Tag Archive for 'tfs'

Office automation for TFS toolbar objects?

Dear Lazyweb,

I haveĀ  a macro I am writing for MS Project 2007 that I want to take advantage of the Team integration in the TFS add-in for Project.

I want to be able to use the object model of the Team toolbar’s Link button to link two project tasks associated TFS work items in TFS. I can’t seem to figure out what the COM (is it even COM?) object is that is providing the object model for the Project add-in.

And no, recording a macro doesn’t work since when I try the macro comes out empty (nothing in the toolbar registers in the macro recorder).

Update: Found this link and this link wich gets me half way there, but probably not good enough. I want to be able to link individual tasks together without bringing up the link UI behind the link button. I think I might have to do it all manually (invoking TFS libraries from custom code). sigh.

SvnBridge: a local Subversion proxy to a Team Foundation Server

So I ran into this application over on codeplex the other day: SvnBridge. I’m impressed.

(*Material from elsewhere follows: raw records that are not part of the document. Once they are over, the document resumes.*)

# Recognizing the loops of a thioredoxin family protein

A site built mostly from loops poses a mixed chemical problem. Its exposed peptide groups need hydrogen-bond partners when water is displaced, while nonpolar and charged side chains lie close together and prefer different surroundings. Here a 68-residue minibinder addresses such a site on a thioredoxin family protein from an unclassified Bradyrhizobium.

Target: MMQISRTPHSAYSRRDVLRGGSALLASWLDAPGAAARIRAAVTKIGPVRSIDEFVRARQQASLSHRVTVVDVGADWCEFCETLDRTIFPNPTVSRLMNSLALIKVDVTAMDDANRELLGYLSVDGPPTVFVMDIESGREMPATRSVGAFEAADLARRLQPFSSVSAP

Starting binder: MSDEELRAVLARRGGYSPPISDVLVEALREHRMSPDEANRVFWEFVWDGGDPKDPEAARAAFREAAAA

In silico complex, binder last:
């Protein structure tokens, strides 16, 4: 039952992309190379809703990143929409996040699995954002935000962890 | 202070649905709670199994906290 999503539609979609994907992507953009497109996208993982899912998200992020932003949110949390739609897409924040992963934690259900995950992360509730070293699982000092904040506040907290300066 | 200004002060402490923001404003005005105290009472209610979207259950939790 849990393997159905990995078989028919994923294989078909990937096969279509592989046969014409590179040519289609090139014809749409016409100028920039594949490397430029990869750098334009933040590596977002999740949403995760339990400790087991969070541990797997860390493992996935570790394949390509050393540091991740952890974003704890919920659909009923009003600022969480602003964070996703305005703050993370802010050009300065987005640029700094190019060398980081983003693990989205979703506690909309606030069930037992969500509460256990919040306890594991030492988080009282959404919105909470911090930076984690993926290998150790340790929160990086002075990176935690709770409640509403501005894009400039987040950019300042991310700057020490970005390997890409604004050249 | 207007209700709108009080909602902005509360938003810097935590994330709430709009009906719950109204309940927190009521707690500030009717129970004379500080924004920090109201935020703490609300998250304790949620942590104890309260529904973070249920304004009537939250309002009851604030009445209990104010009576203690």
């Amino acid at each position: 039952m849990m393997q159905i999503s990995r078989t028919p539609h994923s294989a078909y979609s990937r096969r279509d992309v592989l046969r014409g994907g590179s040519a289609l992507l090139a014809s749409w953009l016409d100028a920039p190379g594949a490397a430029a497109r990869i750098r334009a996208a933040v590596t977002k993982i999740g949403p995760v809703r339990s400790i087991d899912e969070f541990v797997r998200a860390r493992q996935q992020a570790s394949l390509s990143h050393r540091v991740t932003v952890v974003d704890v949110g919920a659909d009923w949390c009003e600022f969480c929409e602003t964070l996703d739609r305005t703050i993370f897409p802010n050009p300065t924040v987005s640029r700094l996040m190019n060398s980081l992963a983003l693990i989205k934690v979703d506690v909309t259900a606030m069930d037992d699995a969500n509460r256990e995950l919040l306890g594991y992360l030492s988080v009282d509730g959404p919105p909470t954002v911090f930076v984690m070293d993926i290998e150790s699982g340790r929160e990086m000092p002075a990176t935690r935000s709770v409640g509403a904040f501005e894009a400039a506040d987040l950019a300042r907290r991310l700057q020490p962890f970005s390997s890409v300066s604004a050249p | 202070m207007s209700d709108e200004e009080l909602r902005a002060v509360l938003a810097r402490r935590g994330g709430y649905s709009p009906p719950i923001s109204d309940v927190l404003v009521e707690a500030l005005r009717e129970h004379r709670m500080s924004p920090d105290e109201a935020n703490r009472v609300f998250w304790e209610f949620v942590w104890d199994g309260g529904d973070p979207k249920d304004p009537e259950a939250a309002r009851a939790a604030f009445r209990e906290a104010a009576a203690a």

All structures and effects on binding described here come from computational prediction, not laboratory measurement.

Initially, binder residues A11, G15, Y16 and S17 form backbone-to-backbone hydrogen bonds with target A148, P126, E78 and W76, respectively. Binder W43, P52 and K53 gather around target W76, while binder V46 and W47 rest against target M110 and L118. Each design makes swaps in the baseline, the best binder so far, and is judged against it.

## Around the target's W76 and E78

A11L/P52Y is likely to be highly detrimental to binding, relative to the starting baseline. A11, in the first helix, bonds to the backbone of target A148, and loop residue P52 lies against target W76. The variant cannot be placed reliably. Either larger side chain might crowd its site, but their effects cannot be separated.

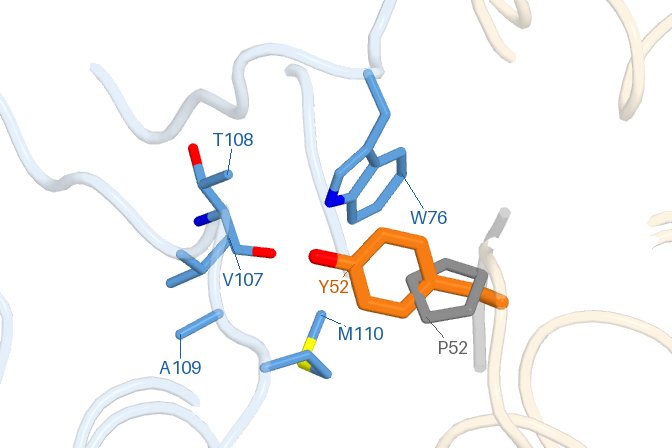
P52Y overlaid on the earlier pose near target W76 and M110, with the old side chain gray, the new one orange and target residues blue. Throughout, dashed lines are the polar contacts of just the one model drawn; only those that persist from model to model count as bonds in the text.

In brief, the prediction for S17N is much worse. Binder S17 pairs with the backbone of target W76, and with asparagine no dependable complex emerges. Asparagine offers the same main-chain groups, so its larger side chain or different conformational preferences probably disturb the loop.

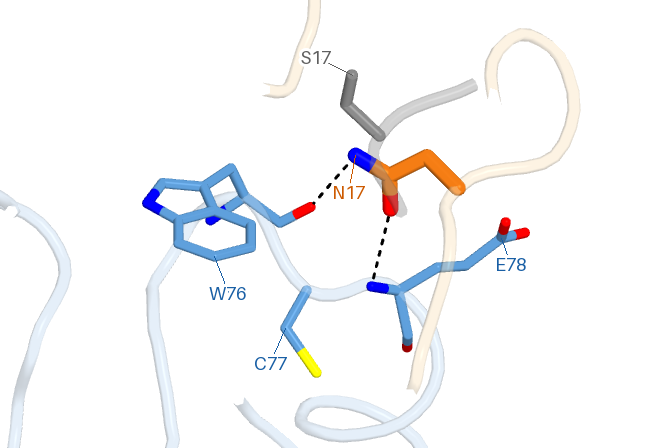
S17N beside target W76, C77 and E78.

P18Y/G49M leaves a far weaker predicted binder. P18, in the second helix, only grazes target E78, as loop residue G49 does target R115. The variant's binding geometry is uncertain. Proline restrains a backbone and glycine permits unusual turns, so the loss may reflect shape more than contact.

I’ve been using Subversion since the mono project adopted it many years ago, and was an instant convert. At the time the only real SCM systems I’d used before that were Visual Source Safe (VSS) or cvs. Subversion was such a breath of fresh air. (I’ll save my rant for any dev team with more than two devs in it that’s still using Source Safe when subversion is available for another time.)

Anyhow since then I’ve pretty much adopted or championed subversion use at any place I worked at because for some strange reason they all seemed to still be using Source Safe even with it’s issues with network access, VPN access, scalability, database corruption and uselessly slow history retrieval (I know I lied when I said I’d save the rant for later).

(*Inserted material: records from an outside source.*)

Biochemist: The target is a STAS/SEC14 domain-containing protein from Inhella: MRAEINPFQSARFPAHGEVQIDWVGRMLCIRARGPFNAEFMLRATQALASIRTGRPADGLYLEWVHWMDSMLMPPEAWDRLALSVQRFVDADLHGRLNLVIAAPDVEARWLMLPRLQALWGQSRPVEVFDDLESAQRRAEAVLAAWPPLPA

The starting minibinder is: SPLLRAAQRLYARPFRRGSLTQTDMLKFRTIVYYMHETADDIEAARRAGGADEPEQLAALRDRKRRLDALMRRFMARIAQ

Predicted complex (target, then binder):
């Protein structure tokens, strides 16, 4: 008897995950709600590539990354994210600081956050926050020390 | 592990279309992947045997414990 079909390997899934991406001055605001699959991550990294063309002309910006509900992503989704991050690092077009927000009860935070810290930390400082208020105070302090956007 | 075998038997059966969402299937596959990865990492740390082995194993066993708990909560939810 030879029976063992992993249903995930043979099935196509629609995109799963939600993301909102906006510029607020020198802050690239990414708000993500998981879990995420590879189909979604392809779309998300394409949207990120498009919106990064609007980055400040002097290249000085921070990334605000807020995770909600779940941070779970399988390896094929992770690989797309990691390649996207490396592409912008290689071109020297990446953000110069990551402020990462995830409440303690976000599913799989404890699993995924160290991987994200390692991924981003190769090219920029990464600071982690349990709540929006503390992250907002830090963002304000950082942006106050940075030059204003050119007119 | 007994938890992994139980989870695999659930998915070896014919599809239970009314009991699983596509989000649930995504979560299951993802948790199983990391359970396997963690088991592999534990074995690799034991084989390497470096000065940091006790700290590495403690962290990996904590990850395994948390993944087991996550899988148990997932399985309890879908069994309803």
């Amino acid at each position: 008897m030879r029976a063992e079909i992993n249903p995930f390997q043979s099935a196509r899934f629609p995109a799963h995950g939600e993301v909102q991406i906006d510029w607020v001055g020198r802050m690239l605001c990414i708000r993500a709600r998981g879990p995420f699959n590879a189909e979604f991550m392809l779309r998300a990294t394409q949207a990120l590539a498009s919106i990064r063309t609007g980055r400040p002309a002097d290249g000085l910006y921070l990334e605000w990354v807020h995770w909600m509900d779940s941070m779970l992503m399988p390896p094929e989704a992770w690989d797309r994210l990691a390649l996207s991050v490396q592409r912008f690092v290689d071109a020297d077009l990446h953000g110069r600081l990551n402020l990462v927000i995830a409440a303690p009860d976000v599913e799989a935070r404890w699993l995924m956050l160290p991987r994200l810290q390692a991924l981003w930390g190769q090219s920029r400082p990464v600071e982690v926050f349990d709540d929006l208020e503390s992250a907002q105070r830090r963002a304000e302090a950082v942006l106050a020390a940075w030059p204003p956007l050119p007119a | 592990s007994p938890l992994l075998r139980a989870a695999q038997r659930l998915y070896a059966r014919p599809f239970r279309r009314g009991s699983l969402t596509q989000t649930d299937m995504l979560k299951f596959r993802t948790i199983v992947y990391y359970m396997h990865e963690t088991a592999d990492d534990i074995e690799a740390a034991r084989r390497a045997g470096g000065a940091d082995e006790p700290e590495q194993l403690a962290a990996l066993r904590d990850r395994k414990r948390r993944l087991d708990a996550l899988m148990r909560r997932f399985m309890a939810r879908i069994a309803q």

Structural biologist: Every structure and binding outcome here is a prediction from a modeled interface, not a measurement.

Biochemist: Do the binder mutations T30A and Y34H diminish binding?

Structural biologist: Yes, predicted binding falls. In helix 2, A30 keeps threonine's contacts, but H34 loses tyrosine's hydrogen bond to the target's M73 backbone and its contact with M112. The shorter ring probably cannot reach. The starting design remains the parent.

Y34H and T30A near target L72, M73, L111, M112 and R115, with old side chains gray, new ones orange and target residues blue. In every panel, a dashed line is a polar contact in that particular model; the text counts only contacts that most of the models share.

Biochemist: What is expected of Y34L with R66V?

I continued to be impressed with the availability of tools to use with subversion from client side (tortoisesvn, ankhsvn) to server side (viewvc, mantisbt, redmine, reviewboard) which combined together help make an end-to-end high performance software development environment and process (I’ll definitely save those discussions for more posts to come).

Anyhow, now that Microsoft has released Team Foundation Server (TFS) it’s worth considering that most teams will be moving from VSS to TFS. And all indications are that a correctly configured TFS system is everything that VSS wasn’t.

So to get to the originally intended point of this post, svnbridge enables you to run a local svn server (in your taskbar) that actually proxies all it’s calls to a TFS system. This enables your developers to continue working locally with an svn working folder and therefore be able to use all the other svn integrated tools you may have included in your development process, while having your source code repository actually sit in TFS.

Now it’s relatively fresh software, in that it’s only just been released but I’ve actually used svnbridge and was impressed with how it does a direct mapping for most svn SCM operations to TFS operations including the obvious commit messages, branches and revision sets.